数十人の部下を率いる戦闘機部隊のリーダーになるのはどういう人なのでしょうか。戦闘機を操るのが上手いだけでない、それ以上のスキルが求められるとか。航空自衛隊の現役飛行隊長にハナシを聞いてきました。

F-35装備のエリート飛行隊長 その経歴は?

 航空自衛隊において、戦闘機を運用する部隊を飛行隊といいます。これは戦闘機に限らず、輸送機や空中給油機などの支援機も同様です。ここには航空機を操縦するパイロットとそれを支援する整備員たちが所属しており、そのトップに立つ部隊指揮官を飛行隊長と呼びます。

 飛行隊長になれるのはパイロット資格を持つ隊員だけであり、しかも様々な性格のパイロットを束ねる立場のため、一般的には「パイロットの中のパイロット」というイメージで見られるかもしれません。

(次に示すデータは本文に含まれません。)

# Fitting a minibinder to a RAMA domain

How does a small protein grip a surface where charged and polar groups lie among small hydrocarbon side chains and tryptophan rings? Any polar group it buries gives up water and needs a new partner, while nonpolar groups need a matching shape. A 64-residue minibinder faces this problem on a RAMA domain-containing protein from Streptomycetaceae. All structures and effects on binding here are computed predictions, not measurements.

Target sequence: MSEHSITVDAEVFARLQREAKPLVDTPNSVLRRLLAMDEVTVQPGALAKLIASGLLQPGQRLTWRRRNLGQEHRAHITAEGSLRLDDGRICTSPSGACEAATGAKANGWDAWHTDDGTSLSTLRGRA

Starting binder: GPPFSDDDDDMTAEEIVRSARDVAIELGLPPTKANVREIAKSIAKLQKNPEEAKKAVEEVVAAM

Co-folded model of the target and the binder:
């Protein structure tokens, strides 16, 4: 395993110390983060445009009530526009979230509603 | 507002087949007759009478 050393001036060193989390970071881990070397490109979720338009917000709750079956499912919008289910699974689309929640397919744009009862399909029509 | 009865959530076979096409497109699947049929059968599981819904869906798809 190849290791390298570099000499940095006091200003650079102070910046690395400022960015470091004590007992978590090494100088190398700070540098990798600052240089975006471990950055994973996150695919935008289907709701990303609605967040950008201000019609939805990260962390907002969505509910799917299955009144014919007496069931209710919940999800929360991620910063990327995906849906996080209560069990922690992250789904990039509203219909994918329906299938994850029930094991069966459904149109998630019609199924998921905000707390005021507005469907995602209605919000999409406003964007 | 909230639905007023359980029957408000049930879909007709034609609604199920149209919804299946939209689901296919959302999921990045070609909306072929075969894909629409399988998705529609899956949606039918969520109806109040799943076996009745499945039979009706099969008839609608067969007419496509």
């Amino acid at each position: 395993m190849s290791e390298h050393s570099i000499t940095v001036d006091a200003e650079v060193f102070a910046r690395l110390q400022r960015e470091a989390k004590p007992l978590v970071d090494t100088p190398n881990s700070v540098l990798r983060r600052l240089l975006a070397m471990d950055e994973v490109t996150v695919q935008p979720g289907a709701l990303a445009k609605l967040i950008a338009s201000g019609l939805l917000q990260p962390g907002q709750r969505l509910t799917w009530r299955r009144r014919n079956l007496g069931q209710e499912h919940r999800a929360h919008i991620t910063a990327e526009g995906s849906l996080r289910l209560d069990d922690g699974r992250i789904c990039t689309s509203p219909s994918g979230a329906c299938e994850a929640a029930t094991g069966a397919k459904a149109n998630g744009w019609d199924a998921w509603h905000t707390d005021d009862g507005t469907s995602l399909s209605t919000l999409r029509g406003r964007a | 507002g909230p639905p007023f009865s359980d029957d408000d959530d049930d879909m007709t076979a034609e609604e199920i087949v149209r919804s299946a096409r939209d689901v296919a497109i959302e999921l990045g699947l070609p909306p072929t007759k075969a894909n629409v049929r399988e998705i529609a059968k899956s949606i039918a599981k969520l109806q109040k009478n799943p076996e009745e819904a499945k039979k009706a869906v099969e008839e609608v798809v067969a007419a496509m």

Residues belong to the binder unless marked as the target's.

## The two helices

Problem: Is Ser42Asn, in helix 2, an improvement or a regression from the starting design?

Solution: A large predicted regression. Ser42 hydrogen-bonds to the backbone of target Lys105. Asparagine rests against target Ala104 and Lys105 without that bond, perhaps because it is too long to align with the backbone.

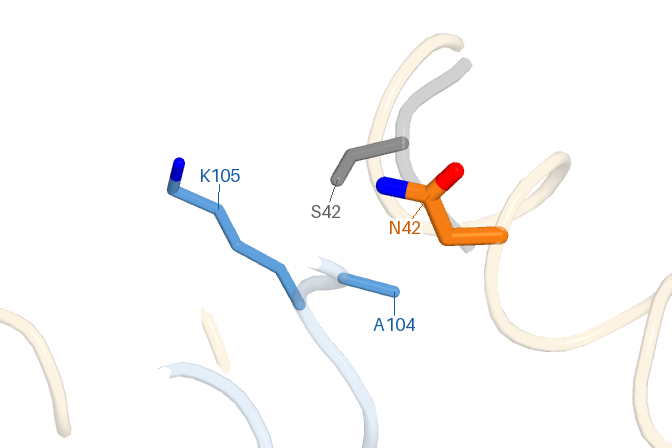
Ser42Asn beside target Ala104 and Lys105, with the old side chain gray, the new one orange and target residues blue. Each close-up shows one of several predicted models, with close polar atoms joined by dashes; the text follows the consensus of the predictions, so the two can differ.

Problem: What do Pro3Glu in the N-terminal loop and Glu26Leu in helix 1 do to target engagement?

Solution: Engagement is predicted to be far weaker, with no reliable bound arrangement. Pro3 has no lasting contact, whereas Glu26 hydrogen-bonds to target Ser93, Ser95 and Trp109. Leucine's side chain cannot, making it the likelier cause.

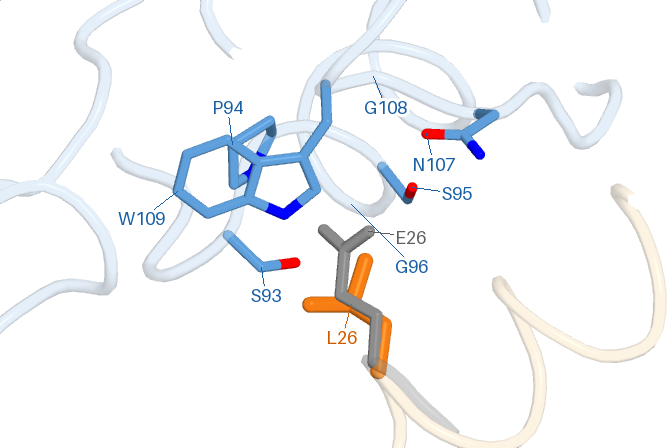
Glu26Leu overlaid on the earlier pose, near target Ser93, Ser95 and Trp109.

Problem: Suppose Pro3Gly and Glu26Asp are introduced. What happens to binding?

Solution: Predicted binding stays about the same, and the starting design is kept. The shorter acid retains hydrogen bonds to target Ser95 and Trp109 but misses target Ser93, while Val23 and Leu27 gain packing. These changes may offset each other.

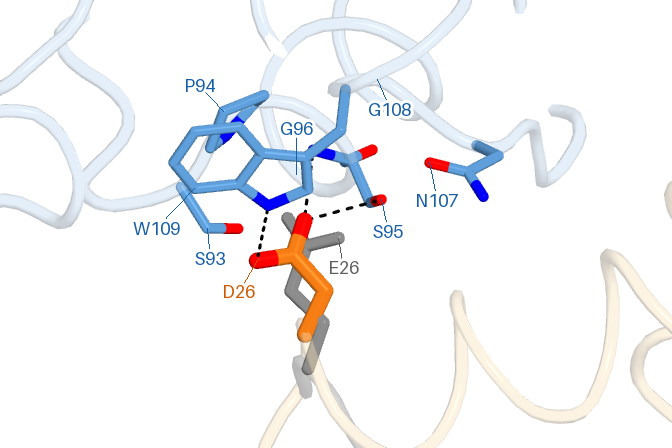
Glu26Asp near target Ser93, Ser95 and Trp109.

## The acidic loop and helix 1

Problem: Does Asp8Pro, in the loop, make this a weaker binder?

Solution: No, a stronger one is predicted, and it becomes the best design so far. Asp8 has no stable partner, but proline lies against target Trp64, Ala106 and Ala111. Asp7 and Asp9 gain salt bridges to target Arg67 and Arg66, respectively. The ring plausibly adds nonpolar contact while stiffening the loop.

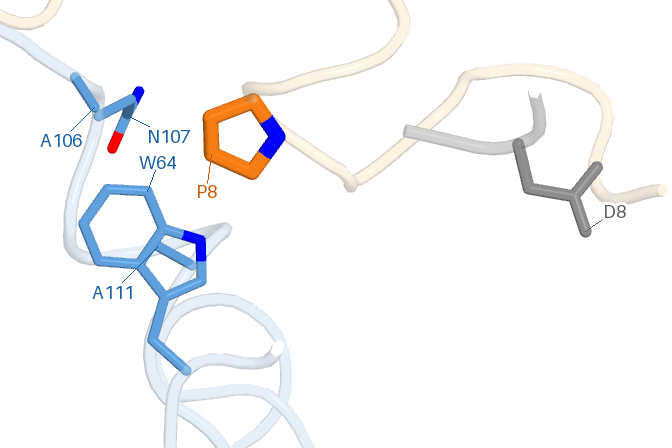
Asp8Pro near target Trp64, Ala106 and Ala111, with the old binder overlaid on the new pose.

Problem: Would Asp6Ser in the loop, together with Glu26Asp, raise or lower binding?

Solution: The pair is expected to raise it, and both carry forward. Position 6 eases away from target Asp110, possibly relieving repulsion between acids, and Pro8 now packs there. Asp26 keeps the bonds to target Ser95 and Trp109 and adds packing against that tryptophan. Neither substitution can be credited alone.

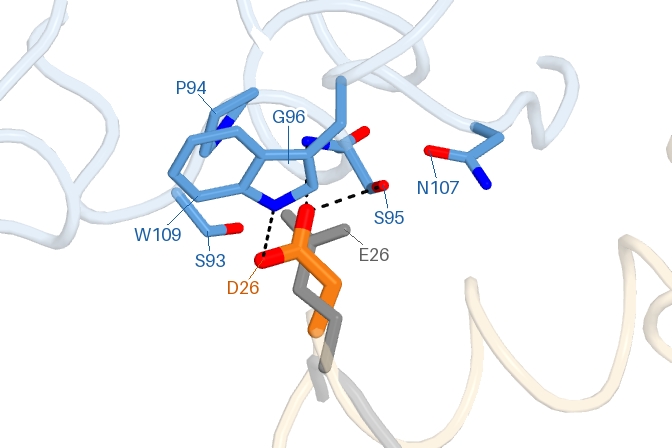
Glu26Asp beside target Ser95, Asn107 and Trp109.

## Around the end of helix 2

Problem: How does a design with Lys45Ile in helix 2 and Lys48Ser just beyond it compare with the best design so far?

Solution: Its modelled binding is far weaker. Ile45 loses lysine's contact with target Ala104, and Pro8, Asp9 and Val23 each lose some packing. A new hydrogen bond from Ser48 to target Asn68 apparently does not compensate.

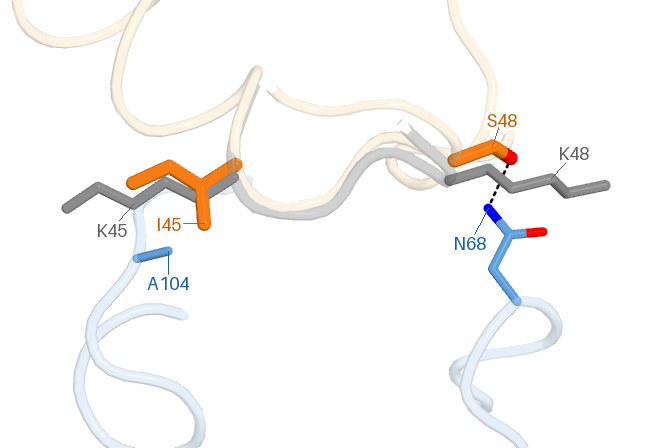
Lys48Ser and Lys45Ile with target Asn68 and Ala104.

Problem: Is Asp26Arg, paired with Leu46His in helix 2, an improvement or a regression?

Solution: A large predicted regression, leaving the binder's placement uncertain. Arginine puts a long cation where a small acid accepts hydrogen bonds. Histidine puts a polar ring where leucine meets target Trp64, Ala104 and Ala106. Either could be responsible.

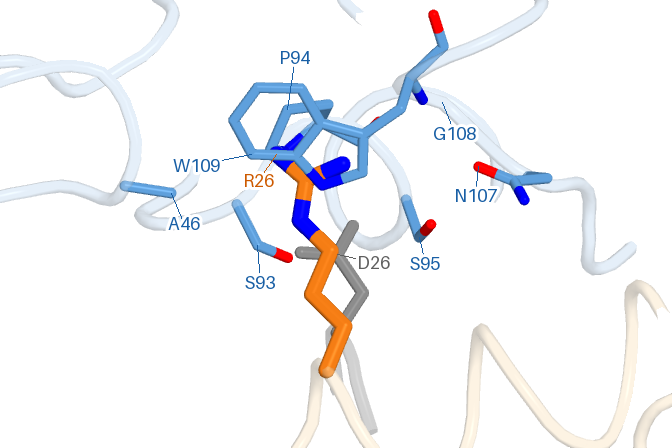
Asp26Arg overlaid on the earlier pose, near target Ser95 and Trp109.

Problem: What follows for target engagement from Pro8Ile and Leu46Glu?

 実際にはどうなのでしょうか。三沢基地に所在する第302飛行隊の隊長を務める入田(いりた)太郎2等空佐に、飛行隊長に就任するまでの経緯とその役割などについてハナシを聞きました。なお、この第302飛行隊は、航空自衛隊の最新鋭ステルス戦闘機F-35A「ライトニングII」を運用するエリート部隊です。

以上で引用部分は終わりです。